スマホ一つで何でもできる時代に、なぜ先進国の国内で通信格差がこれほど残るのか。答えは、カナダの地理そのものにある。
広すぎる国土が回線を阻む
日本の感覚では、国全体に通信網が張り巡らされているのが普通だ。だが日本の国土は狭く、人口が密集している。一方カナダは、日本の何十倍もの面積に、人口がまばらに散っている。
光ファイバーを引くにも、基地局を建てるにも、距離が長くて人が少ない地域では採算が合わない。一軒の家のために何キロもケーブルを敷く費用は莫大だ。市場原理に任せれば、人の少ない場所は後回しになる。デジタル格差の正体は、技術の問題ではなく、距離と人口密度の問題だ。
衛星という別解
この空白を埋める手段として、衛星インターネットが注目されている。地上のケーブルに頼らず、空から電波を届ける。理屈の上では、どんな僻地でもつながる。実際、これまで取り残されてきた地域に通信をもたらす動きが進んでいる。

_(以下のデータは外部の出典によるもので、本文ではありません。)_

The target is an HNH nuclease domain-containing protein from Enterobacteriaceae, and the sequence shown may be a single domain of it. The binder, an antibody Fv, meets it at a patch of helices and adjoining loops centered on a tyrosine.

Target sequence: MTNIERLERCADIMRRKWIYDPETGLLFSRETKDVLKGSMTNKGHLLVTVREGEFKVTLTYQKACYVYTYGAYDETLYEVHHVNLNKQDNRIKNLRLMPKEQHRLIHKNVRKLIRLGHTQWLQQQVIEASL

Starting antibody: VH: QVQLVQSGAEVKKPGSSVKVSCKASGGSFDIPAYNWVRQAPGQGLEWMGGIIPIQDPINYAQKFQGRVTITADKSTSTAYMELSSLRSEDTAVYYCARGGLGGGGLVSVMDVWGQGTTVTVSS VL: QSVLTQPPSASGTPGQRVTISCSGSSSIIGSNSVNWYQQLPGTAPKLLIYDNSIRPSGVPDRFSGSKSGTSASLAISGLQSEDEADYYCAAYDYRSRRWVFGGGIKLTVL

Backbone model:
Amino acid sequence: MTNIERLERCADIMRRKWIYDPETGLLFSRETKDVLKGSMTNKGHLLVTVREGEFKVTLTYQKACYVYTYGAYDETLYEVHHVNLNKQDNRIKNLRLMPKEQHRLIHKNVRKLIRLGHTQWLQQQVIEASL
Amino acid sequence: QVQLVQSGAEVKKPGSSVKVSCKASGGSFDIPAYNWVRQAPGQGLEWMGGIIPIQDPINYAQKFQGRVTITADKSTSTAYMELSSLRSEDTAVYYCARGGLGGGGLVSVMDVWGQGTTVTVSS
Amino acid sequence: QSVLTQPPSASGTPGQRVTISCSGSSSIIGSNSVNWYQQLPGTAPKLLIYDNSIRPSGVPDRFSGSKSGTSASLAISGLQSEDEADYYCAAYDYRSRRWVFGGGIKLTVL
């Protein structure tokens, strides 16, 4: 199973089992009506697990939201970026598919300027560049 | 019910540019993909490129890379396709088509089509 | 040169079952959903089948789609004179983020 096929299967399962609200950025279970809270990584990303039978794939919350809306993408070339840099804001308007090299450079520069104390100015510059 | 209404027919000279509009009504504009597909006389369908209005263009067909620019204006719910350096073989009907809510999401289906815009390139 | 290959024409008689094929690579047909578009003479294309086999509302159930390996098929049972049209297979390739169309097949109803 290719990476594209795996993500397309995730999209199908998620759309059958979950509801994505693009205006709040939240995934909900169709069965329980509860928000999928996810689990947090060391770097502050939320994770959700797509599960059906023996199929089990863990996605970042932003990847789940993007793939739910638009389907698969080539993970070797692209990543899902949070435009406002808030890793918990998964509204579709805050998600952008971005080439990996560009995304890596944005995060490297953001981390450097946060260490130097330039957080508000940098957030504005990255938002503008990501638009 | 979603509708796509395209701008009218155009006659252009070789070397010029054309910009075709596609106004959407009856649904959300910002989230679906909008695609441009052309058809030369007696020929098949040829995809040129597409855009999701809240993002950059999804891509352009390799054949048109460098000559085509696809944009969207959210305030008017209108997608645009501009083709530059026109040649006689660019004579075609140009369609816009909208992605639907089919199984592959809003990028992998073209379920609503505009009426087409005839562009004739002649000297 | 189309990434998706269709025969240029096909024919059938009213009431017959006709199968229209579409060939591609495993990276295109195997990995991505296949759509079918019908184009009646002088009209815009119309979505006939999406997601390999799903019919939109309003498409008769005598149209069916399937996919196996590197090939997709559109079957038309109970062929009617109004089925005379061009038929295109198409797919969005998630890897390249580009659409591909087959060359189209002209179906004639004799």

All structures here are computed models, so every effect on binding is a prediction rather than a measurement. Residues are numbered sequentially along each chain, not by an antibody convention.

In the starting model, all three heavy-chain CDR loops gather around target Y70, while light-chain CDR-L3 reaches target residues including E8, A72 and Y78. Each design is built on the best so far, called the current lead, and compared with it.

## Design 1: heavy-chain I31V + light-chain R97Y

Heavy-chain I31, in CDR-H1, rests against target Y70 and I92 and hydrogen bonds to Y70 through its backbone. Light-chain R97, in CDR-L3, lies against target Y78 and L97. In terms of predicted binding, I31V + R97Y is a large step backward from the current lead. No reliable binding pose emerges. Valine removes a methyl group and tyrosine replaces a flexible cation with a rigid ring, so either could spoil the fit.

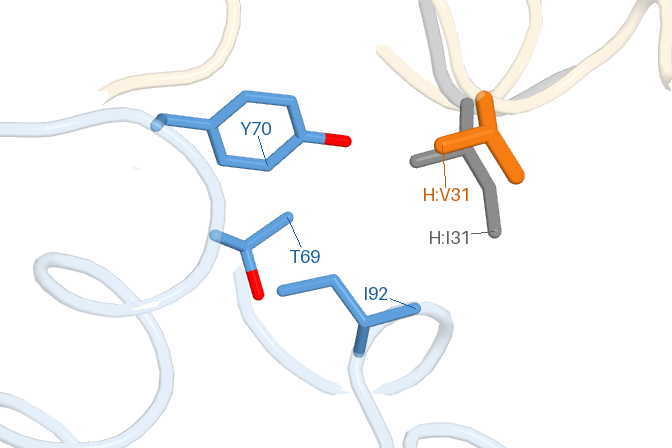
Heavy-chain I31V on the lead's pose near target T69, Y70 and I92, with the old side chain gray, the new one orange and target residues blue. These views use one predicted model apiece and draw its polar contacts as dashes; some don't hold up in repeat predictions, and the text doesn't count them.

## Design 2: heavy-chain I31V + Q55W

ただし、衛星にもコストや天候の影響などの制約があり、都市部の光回線と同等とはいかない面もある。それでも、地形に縛られない通信手段が、広大な国の格差を埋める鍵になりつつある。
在住者・移住者が知っておくこと
カナダで都市を離れた場所に住むことを考えるなら、通信環境は事前に確認すべき項目だ。「自然豊かな田舎暮らし」に憧れて移ってみたら、リモートワークに耐える回線がなかった——これは実際に起こり得る。物件を探す段階で、その地域でどんなネット手段が使えるかを調べておきたい。
カナダの広さは魅力であると同時に、暮らしの基盤を不均一にする要因でもある。同じ国の中で、都市と農村のデジタル環境がこれほど違うこと。それを知ると、カナダの「広い」という言葉が、ただの褒め言葉ではなく、生活の条件そのものを左右する現実だと分かってくる。